Continuous activation of the JAK-STAT pathway can cause cancer in humans as well as less complex organisms such as Drosophila. Given the preliminary evidence and their effects on important signaling pathways involved in cancer, PIAS proteins may be interesting targets for the development of treatments for cancers or as sensitizers for chemotherapeutic drugs and radiation in BRCA-deficient cancers.

In addition to its importance in various cancers, the JAK-STAT signaling pathway plays an important part in the human immune response and in particular with regards to adaptive immunity. Clinical proof of concept for the use of JAK inhibitors for treatment of autoimmune and inflammatory disease has been demonstrated by Pfizer's tofacitinib, a JAK inhibitor recently approved in the US for the treatment of rheumatoid arthritis. Additionally, tofacitinib is currently being studied for the treatment of ankylosing spondylitis, psoriatic arthritis, psoriasis, atopic dermatitis, and inflammatory bowel disease.
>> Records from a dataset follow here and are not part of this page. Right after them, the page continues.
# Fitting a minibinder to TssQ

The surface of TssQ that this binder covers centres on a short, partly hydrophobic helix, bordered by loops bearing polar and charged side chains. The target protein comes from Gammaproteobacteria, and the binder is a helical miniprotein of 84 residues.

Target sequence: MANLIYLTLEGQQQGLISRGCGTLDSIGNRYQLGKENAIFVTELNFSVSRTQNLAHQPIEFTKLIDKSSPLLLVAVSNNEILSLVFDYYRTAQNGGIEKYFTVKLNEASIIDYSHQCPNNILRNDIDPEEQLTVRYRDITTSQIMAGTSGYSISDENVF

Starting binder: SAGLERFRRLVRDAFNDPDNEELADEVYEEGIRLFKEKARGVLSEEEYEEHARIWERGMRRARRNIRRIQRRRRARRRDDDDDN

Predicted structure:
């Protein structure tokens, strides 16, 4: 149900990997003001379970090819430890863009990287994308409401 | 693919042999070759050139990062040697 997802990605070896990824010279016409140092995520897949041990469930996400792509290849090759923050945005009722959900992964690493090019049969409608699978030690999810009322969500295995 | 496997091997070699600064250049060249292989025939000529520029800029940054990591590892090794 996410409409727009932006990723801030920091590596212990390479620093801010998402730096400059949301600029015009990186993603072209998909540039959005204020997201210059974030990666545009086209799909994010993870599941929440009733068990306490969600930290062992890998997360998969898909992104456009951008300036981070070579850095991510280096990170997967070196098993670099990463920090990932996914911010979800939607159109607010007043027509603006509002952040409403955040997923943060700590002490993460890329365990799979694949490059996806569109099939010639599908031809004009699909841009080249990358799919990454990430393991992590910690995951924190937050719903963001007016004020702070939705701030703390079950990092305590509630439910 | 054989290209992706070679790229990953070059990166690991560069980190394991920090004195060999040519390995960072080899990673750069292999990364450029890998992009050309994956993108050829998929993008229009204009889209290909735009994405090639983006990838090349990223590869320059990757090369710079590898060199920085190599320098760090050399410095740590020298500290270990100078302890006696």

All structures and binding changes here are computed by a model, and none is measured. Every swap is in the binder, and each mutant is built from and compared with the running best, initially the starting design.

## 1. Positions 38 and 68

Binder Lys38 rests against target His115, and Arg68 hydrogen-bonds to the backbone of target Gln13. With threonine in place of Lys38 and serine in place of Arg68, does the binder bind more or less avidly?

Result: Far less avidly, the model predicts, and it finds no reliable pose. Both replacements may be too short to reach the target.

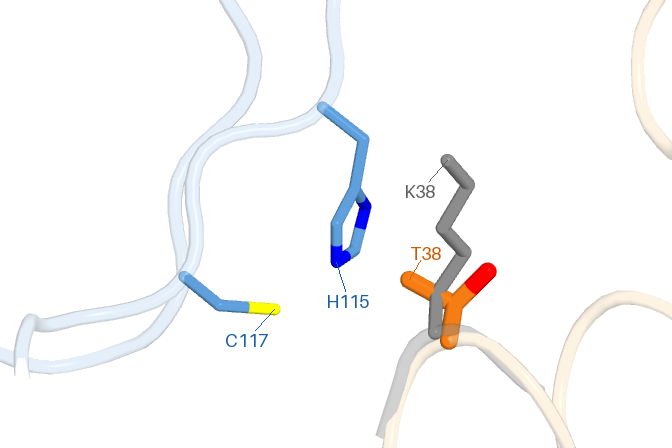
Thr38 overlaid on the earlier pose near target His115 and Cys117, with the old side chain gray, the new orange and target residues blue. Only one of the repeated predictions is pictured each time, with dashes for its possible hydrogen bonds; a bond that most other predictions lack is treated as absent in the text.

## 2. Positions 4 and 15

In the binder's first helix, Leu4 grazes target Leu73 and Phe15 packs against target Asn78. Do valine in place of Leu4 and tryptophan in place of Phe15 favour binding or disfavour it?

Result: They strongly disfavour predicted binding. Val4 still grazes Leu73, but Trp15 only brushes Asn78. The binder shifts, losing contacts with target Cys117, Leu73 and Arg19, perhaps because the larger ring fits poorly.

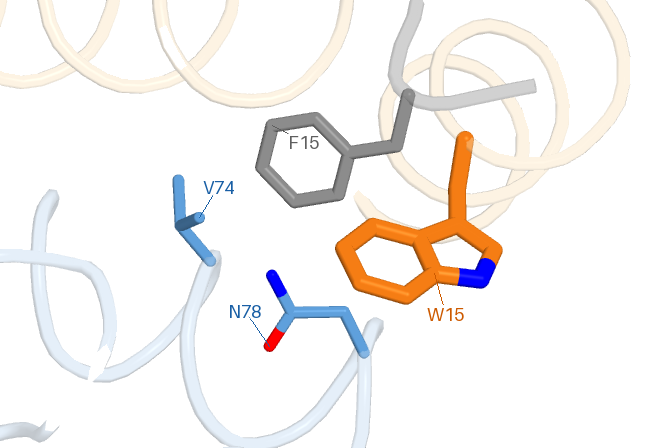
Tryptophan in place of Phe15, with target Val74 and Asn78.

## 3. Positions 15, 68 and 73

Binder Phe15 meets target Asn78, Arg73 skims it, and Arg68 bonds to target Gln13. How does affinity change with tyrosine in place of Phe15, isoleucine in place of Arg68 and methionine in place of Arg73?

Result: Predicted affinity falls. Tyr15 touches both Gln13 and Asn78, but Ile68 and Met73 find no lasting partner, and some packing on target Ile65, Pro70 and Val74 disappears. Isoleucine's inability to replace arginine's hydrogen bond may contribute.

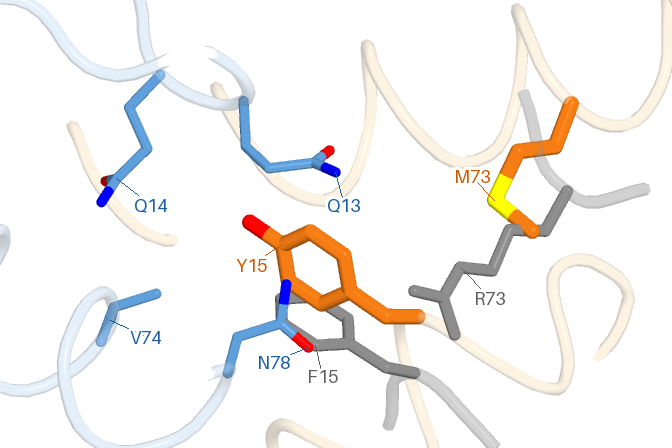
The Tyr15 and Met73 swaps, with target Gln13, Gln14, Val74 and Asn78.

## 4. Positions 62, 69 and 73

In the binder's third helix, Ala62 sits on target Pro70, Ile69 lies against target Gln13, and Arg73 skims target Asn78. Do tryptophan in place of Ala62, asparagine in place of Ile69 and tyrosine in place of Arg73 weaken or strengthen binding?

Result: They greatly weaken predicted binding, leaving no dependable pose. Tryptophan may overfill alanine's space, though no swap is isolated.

Furthermore, STAT1 and STAT2 are essential factors in the cellular antiviral and adaptive immune defenses. PIAS proteins and other regulators are necessary for homeostasis and for fine tuning the immune response. PIAS proteins regulate STAT transcription through several mechanisms, and genetic studies in rodents have shown that PIAS1 plays an important physiological role in STAT1 regulation. Many of the 60 proteins that PIAS protein family is believed to interact with are immune regulatory factors.